When the type doesn’t have a repr, the object’s default repr shows the id, so you have some way of comparing, maybe between one argument an another, maybe between parameters of two different functions, maybe between a parameter and an object provided by the module, to know if they are the same object or not.
My point about objects ids is not about changing __defaults__ (which is terrible practice), it’s that when you only represent an instance by the (qualified) name of the type and empty parentheses, you erase those information, which may take some room and be intricate but are actually meaningful. I’m dubious about programming a whole new representation system, which will need to be maintained (be prepared to hear that one again), which is different from the mainstream way of repr-ing objects, and which would hide information from the caller.

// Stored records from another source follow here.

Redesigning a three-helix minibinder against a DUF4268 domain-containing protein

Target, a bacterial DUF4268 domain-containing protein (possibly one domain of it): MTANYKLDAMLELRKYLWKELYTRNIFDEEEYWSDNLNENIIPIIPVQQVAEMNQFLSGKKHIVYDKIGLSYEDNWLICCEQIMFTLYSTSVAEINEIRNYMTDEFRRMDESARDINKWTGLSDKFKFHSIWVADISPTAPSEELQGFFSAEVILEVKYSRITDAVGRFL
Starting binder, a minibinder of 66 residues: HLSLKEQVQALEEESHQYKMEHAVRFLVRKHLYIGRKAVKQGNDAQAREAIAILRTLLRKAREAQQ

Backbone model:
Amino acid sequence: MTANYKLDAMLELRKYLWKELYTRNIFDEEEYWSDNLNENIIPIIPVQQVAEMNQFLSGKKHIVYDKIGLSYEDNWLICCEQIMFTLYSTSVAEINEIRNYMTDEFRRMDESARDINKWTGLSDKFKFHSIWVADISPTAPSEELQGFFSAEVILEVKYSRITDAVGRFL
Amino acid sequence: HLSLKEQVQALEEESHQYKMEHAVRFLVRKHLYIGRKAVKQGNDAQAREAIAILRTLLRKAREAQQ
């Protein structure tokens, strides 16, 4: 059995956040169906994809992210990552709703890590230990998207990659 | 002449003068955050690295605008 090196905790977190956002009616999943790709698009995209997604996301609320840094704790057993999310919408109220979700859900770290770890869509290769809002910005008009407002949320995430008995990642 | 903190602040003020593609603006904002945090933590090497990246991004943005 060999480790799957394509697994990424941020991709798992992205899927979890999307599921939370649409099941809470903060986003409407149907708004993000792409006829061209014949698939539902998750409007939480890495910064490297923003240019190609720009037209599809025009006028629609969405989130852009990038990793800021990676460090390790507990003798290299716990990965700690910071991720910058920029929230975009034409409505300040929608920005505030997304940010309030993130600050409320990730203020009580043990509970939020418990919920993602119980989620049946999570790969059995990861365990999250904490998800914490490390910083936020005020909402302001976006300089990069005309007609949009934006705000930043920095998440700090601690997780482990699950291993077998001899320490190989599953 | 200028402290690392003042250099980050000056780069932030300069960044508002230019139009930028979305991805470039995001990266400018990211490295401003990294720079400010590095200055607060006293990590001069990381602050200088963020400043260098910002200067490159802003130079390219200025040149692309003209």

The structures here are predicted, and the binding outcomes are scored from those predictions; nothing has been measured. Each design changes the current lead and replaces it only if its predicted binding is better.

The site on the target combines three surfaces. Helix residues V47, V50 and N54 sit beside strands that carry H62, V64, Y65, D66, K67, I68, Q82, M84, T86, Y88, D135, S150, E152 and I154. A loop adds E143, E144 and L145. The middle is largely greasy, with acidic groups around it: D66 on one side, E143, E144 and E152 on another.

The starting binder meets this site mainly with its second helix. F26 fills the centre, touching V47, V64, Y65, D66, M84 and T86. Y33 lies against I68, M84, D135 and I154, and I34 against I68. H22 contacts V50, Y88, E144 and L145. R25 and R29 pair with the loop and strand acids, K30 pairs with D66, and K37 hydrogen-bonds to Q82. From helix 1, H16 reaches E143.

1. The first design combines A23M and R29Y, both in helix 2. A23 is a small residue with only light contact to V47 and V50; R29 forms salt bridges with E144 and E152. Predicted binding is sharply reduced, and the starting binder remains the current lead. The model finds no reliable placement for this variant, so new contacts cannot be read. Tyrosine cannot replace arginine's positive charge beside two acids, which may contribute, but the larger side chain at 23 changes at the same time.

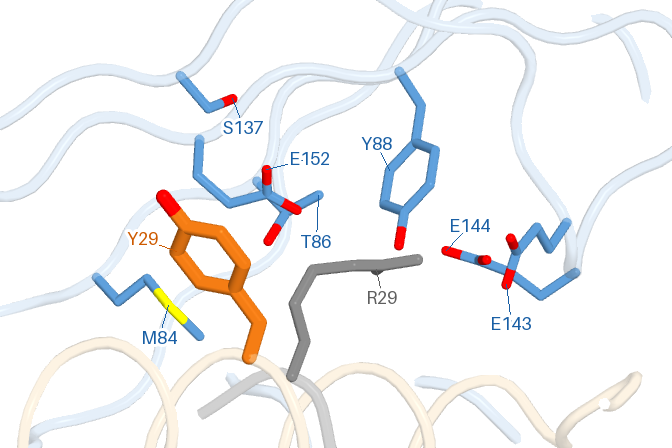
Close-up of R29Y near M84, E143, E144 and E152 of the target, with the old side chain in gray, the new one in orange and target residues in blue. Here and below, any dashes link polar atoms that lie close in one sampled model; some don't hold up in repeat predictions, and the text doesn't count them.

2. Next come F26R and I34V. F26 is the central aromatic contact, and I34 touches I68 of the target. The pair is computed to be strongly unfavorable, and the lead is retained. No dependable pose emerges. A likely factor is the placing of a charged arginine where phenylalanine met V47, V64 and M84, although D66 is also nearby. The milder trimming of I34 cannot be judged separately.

And if you readd the id in your new repr as you shown near the end, then it takes just as much room as before (even more in the case of A().B().bar since there are two ids to be shown), and it’s not much more readable than the builtin repr.

Overall I think there’s a good idea in there, but for things other than types and builtin functions I think it’s an impasse because at the end of the day it’s the dev’s responsibility to make their repr meaningful, not ours.